Jim Speirs, executive director of Arts South Dakota, says many people don't know that the downtown Sioux Falls SculptureWalk is the largest and most recognized annual public art sculpture exhibit in the country.

"When you think of South Dakota, what is the most iconic image of South Dakota?” he states. “What do people know about our state everywhere in the world? Mount Rushmore. We are most known as a state for a giant piece of art, probably more so than any state would ever be known for art."

The conference will include installation of 87 new pieces for the downtown SculptureWalk.

The conference will take place at the Holiday Inn City Centre Friday and Saturday.

Speirs says the conference will give artists a chance to tell their stories and exchange ideas and information with others involved in South Dakota's broad artistic ecosystem.

"South Dakota is described by some as a small city with really long roads,” he states. “Ha. You know, we're such a small, tight knit community, but yet we're so distant from each other.

“This conference is the chance to have conversations that haven't been had in a long time."

Speirs notes that South Dakota was home to internationally recognized artist Oscar Howe, who helped define the Native American Fine Arts Movement between the 1940s and 1960s.
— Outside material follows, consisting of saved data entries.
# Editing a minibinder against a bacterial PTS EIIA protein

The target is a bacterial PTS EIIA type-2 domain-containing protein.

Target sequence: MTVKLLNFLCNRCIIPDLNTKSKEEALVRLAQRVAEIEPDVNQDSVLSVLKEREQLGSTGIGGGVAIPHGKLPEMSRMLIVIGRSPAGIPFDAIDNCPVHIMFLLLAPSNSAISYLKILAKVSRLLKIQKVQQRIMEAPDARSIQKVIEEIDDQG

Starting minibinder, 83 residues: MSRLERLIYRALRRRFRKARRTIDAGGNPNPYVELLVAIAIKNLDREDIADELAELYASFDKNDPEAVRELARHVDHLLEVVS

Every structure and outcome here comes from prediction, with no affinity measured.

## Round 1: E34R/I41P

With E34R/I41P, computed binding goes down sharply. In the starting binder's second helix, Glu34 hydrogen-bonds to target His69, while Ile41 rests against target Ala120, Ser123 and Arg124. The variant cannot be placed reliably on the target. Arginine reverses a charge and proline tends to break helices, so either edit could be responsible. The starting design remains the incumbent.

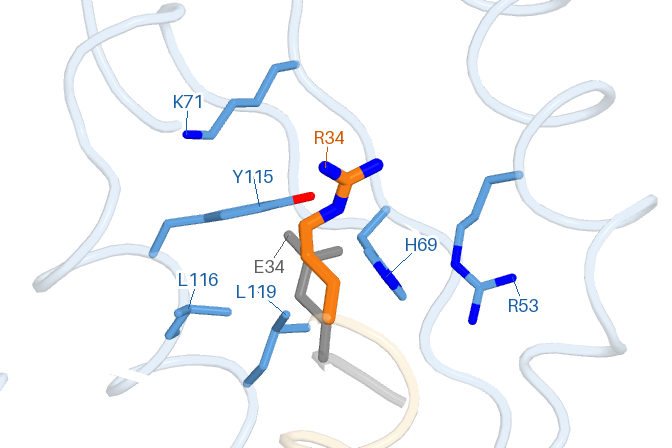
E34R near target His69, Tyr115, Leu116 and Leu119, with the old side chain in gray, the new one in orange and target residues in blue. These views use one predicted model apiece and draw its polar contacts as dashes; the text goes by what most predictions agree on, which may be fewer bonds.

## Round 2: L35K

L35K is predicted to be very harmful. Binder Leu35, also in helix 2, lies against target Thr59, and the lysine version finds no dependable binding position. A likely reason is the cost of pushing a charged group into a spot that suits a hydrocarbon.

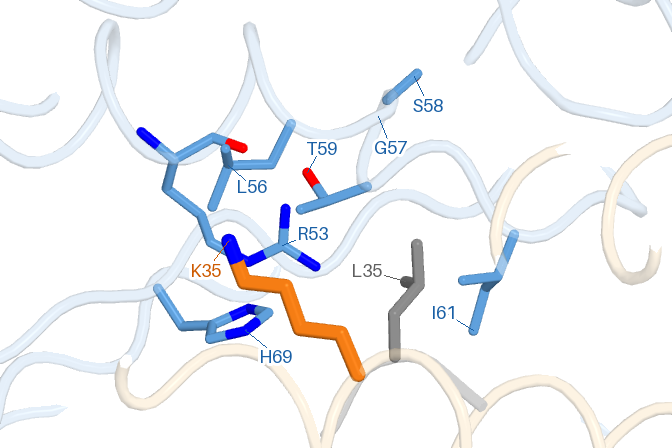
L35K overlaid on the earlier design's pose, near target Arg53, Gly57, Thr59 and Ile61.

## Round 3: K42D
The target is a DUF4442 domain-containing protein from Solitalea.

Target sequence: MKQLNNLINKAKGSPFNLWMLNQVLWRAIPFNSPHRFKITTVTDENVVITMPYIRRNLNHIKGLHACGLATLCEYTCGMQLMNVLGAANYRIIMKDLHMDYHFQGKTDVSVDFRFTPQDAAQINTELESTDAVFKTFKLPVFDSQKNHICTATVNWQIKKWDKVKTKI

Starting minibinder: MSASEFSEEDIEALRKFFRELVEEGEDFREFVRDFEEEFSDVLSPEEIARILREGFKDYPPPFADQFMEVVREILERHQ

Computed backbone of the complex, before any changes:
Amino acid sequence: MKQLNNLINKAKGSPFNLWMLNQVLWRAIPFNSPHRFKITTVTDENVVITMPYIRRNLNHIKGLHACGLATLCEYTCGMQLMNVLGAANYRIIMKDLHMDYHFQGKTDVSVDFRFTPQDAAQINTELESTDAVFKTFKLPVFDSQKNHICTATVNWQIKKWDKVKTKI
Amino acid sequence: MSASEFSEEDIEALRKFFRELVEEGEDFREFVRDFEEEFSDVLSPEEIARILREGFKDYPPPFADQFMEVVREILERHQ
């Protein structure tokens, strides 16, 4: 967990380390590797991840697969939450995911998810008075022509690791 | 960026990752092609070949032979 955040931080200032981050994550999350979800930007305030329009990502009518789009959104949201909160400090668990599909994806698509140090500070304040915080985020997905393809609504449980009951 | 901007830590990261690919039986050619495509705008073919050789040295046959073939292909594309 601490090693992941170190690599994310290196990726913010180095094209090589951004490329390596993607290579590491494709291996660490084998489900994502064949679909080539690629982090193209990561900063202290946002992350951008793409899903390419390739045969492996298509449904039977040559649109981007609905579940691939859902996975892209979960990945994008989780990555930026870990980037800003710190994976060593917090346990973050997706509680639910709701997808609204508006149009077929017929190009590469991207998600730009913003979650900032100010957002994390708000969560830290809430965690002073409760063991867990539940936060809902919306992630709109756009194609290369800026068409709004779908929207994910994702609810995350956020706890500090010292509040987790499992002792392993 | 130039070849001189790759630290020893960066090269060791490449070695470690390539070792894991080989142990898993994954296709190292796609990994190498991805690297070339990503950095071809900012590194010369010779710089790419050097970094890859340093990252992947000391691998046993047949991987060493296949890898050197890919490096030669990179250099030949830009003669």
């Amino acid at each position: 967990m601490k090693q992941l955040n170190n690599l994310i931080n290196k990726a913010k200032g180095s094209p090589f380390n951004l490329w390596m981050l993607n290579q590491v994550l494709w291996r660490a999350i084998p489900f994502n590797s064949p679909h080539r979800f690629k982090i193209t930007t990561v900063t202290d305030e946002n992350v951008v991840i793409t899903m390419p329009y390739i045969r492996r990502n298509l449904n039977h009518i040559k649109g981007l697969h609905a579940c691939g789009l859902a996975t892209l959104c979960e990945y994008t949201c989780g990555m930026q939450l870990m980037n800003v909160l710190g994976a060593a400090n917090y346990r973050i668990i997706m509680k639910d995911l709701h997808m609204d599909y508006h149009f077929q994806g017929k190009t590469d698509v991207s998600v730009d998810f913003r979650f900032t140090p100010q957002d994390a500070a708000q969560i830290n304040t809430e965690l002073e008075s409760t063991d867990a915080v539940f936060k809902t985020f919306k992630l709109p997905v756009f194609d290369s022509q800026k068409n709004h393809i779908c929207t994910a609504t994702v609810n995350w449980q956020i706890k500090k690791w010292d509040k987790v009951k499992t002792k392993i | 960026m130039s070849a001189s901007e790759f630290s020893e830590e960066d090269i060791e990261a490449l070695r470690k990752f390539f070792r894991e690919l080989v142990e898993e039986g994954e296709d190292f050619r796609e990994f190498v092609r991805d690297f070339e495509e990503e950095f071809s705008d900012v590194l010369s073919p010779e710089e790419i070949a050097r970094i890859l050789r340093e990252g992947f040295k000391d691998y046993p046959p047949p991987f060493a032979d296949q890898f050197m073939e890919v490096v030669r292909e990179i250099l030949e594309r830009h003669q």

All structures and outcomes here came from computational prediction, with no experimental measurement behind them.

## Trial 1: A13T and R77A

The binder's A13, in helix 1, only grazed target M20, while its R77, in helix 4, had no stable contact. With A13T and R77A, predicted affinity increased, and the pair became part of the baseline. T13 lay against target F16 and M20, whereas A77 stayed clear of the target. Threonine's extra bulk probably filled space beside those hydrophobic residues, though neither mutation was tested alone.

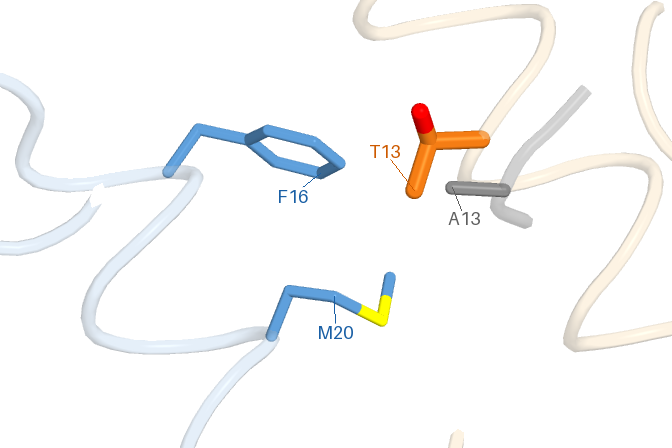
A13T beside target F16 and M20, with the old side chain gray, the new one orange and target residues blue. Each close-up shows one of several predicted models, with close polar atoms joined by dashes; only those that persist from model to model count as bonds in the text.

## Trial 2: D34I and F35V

He says art is important because it expresses universal joy and sorrow.

"You look at our creative cultures in South Dakota, especially the American Indian culture, and just how art is so integral to their way of life, and that's something that has made its mark on our state," he points out.

In addition to art lectures and performances at the conference, downtown Sioux Falls will be host to the Art and Wine Walk and other First Friday events.